How 2 best friends donned officials' stripes and made N.L. hockey history

Last weekend, Leah Rideout, left, and Clare Howie became the first two women to officiate at the men's Junior B level in Newfoundland and Labrador.  (Mike Moore/CBC - image credit)
Last weekend, Leah Rideout, left, and Clare Howie became the first two women to officiate at the men's Junior B level in Newfoundland and Labrador. (Mike Moore/CBC - image credit)
Mike Moore/CBC
Mike Moore/CBC

They learned the ropes together and now they're making history together. Clare Howie of Paradise and Leah Rideout of Clarenville are the first women to officiate Junior B hockey in Newfoundland and Labrador — the highest level ever reached by women in stripes in the province.

"I think it's a massive step for us in Newfoundland and Labrador officiating, for sure. We've already seen across the country that women are already doing this kind of stuff," said Howie, who donned the referee's orange arm bands on Sunday as the game's first woman to do so at the junior level.
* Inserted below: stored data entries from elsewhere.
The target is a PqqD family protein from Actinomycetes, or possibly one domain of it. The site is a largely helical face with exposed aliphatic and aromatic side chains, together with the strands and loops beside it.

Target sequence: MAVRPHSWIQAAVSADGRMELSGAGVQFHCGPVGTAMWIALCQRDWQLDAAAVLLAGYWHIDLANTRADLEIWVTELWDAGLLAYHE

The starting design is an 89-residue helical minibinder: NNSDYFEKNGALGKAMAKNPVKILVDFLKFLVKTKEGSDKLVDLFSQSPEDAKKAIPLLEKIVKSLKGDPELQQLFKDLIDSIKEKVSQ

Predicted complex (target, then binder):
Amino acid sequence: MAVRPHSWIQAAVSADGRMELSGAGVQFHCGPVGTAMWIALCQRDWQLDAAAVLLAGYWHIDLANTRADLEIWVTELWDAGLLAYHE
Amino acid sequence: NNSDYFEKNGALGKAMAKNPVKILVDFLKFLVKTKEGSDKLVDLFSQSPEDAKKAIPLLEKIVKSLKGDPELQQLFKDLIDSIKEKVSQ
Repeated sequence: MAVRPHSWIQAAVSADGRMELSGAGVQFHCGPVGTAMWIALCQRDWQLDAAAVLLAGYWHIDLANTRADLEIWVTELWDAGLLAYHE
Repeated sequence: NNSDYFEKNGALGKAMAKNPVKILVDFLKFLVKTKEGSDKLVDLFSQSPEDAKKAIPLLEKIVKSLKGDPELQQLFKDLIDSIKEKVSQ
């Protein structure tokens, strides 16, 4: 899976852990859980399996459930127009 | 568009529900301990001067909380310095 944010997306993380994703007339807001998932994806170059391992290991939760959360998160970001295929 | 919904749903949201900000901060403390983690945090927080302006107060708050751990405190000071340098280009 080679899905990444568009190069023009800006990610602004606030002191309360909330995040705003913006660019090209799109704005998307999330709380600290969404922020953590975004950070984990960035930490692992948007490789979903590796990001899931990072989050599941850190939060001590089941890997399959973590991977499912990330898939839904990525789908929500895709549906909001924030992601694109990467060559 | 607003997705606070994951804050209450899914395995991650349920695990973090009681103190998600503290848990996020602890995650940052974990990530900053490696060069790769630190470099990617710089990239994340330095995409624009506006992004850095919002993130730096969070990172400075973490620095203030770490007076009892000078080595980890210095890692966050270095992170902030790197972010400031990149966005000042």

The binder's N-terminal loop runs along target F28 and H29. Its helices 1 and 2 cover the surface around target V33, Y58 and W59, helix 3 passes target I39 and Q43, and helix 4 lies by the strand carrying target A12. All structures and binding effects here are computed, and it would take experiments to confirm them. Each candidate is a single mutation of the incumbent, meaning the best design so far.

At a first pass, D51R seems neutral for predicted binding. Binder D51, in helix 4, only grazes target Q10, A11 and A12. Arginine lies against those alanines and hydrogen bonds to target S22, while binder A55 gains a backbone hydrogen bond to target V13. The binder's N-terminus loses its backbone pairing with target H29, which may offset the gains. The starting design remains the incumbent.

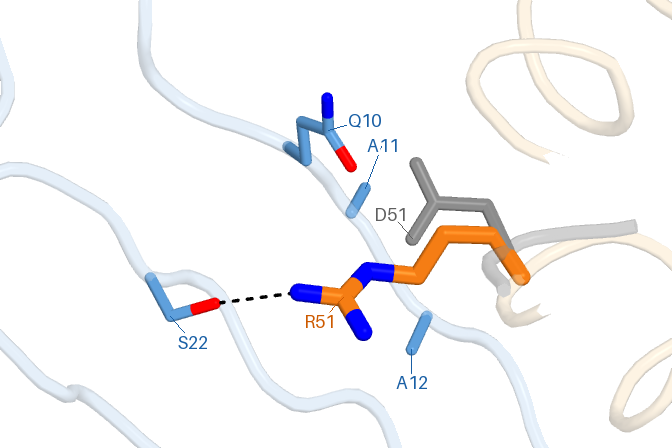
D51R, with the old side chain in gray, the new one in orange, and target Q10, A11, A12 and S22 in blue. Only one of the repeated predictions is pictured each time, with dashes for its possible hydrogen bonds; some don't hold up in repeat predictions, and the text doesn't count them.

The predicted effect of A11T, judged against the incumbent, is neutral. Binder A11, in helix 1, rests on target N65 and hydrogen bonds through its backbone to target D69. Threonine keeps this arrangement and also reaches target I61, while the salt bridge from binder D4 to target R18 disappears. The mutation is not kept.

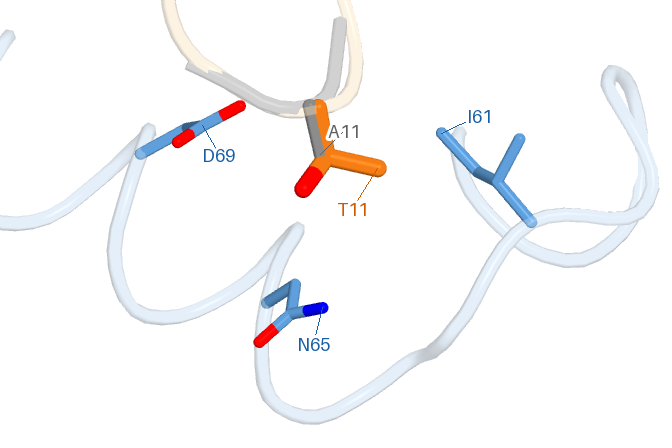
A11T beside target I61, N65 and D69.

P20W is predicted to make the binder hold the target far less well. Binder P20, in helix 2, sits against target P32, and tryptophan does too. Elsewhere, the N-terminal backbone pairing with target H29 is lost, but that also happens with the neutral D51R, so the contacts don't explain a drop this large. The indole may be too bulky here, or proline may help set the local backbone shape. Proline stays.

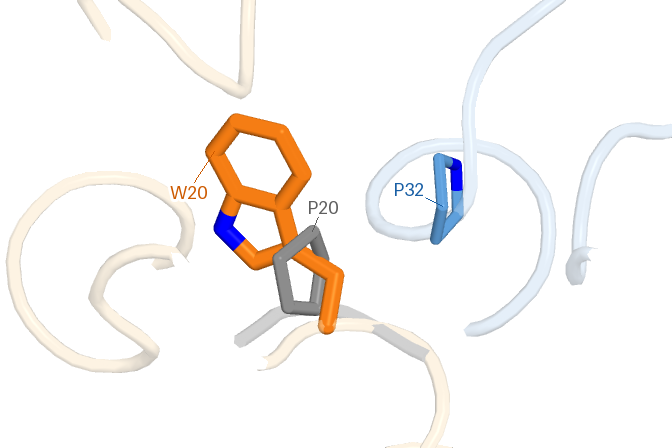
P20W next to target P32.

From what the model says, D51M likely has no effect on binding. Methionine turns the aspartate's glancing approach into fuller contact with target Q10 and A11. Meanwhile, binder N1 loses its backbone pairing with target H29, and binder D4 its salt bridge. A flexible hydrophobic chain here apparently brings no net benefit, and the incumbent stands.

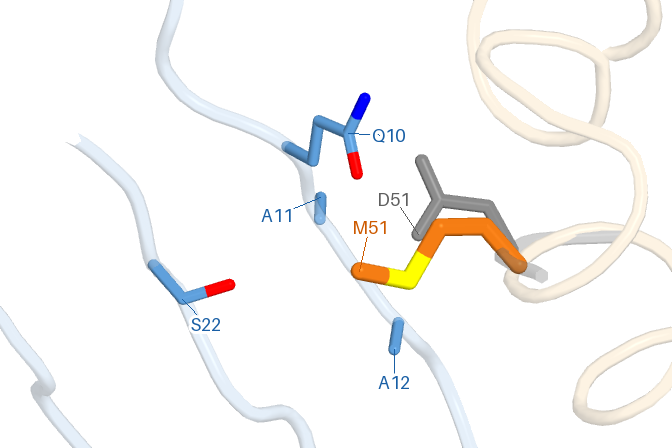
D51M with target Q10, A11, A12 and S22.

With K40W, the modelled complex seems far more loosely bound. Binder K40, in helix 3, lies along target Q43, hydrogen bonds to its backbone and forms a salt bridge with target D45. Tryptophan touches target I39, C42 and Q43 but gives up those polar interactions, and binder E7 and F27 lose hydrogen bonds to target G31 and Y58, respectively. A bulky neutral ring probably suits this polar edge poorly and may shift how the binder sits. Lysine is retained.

And it's fitting that the pair would share such an important step for women in hockey in N.L. — they've been climbing the refereeing ranks together every step of the way, completing degrees in kinesiology at Memorial University together and even working for the same company as part of their work terms.
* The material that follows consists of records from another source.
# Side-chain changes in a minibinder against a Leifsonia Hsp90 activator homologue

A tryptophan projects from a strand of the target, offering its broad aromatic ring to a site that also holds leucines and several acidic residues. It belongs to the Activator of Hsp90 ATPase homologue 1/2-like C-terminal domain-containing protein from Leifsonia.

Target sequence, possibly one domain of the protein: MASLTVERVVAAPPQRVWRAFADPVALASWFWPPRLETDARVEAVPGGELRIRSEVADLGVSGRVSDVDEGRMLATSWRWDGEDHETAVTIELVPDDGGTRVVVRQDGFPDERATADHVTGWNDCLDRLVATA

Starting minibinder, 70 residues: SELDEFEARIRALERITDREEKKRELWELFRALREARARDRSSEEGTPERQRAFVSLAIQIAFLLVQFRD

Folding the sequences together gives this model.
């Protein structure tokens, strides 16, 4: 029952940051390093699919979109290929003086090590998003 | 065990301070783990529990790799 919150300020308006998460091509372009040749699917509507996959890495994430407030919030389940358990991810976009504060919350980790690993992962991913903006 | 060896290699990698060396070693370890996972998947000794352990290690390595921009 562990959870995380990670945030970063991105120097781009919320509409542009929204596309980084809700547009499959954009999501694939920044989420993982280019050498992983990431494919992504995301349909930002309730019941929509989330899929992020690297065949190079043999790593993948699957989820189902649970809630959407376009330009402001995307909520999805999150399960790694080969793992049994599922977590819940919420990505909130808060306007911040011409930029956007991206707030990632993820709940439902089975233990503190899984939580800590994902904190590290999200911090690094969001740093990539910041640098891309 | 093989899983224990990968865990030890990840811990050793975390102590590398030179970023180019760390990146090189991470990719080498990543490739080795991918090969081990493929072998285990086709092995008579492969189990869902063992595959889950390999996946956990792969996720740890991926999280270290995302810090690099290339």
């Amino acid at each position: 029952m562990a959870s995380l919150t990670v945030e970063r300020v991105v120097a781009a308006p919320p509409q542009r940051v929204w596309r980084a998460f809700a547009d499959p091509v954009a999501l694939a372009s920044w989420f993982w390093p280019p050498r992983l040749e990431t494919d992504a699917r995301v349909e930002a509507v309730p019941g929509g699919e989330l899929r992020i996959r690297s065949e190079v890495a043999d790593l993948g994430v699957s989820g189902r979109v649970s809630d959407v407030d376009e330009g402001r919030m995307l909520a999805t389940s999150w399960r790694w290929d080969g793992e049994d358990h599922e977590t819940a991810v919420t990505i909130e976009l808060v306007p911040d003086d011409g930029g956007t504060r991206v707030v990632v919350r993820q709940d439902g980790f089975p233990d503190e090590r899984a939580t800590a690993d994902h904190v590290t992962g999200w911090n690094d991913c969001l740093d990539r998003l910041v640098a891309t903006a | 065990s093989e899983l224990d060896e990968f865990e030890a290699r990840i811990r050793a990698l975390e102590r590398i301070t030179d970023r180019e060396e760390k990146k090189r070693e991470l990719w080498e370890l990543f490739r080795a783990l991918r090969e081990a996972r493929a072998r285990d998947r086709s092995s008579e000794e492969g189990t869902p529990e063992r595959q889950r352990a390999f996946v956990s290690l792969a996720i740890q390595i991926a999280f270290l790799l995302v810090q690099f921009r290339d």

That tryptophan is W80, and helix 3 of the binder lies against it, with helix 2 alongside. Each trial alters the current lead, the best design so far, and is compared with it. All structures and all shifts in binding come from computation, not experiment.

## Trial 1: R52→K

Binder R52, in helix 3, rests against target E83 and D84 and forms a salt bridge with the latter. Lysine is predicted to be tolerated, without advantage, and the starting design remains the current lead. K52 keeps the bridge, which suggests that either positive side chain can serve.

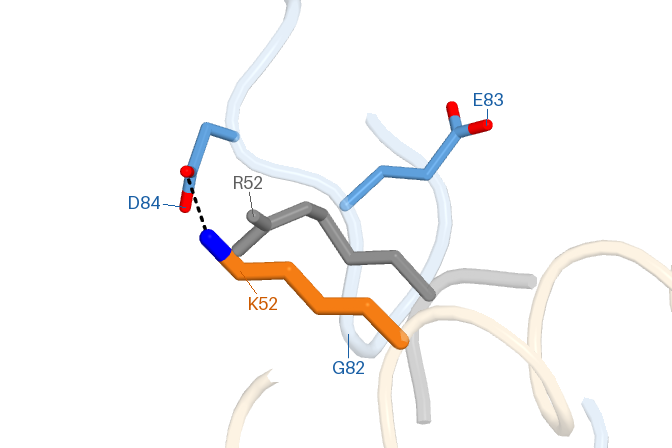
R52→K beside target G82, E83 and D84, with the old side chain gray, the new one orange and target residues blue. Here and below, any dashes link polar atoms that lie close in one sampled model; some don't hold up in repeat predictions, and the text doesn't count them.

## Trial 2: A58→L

The two met in Gander, attending the Officiating Program Of Excellence, Hockey Canada's development pathway for aspiring officials.

"We got selected to go to OPOE in Gander for the female U16 camp and we just clicked," said Rideout, who became the first Junior B lineswoman in a game the night before Howie's debut.

"It just always seems to be us lining up together."

Calming the nerves

Rideout got her officiating start in Clarenville, where there was simply a need for more referees in the town of just over 6,000 people.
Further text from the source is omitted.